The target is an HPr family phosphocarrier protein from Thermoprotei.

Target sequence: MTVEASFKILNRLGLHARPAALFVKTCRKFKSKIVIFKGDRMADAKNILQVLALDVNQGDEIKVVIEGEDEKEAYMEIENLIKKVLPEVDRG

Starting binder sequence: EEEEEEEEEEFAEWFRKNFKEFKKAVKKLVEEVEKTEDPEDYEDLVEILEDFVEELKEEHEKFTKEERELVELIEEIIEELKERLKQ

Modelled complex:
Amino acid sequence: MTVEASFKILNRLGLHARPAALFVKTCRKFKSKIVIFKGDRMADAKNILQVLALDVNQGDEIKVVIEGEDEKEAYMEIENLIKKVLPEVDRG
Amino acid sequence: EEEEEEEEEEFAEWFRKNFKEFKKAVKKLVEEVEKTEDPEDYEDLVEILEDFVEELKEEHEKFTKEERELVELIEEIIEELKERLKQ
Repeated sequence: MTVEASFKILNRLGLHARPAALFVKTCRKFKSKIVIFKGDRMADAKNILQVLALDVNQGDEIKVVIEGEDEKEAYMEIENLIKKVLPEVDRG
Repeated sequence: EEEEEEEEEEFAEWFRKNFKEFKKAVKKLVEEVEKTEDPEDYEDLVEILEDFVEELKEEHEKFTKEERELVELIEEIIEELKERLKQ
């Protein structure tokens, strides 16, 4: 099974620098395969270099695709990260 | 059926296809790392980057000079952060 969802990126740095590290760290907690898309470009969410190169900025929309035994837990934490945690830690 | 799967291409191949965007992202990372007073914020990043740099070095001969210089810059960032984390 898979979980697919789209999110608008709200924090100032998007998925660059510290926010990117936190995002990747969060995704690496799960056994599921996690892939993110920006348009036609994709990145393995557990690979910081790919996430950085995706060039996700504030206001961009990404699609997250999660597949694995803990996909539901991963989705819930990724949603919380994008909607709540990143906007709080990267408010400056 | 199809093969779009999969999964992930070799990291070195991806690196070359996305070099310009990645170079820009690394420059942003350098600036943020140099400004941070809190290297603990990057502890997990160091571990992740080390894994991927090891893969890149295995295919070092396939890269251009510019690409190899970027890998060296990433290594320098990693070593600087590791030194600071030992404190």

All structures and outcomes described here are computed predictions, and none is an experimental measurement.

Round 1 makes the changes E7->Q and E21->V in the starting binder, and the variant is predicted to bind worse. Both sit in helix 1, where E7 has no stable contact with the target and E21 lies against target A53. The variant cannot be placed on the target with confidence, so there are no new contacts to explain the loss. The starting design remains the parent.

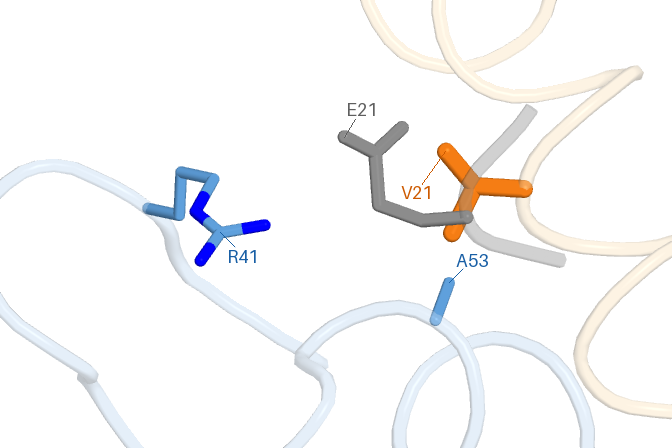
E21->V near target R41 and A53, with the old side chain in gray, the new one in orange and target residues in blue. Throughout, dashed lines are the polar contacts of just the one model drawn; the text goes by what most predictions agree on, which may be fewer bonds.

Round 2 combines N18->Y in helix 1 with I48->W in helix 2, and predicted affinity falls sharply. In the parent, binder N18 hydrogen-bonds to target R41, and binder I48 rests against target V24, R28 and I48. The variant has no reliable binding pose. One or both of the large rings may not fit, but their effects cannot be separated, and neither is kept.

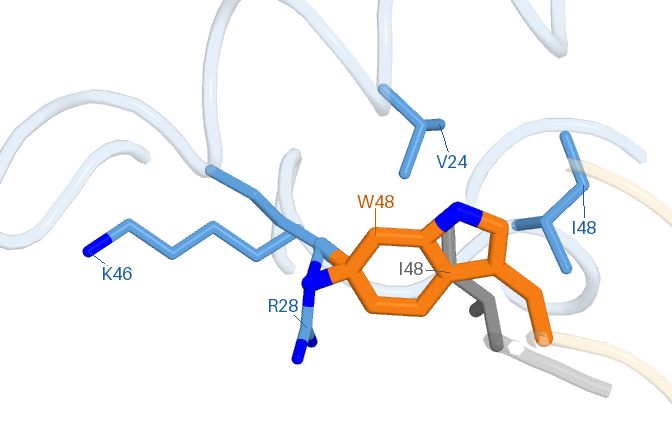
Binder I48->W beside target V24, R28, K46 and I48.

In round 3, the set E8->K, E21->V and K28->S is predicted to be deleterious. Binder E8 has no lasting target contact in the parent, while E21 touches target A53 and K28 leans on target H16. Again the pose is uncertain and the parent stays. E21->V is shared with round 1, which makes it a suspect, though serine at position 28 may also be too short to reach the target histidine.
┄┄┄┄┄┄
Copy out every line of the data where the word "acid" occurs.

Amino acid sequence: MTVEASFKILNRLGLHARPAALFVKTCRKFKSKIVIFKGDRMADAKNILQVLALDVNQGDEIKVVIEGEDEKEAYMEIENLIKKVLPEVDRG
Amino acid sequence: EEEEEEEEEEFAEWFRKNFKEFKKAVKKLVEEVEKTEDPEDYEDLVEILEDFVEELKEEHEKFTKEERELVELIEEIIEELKERLKQ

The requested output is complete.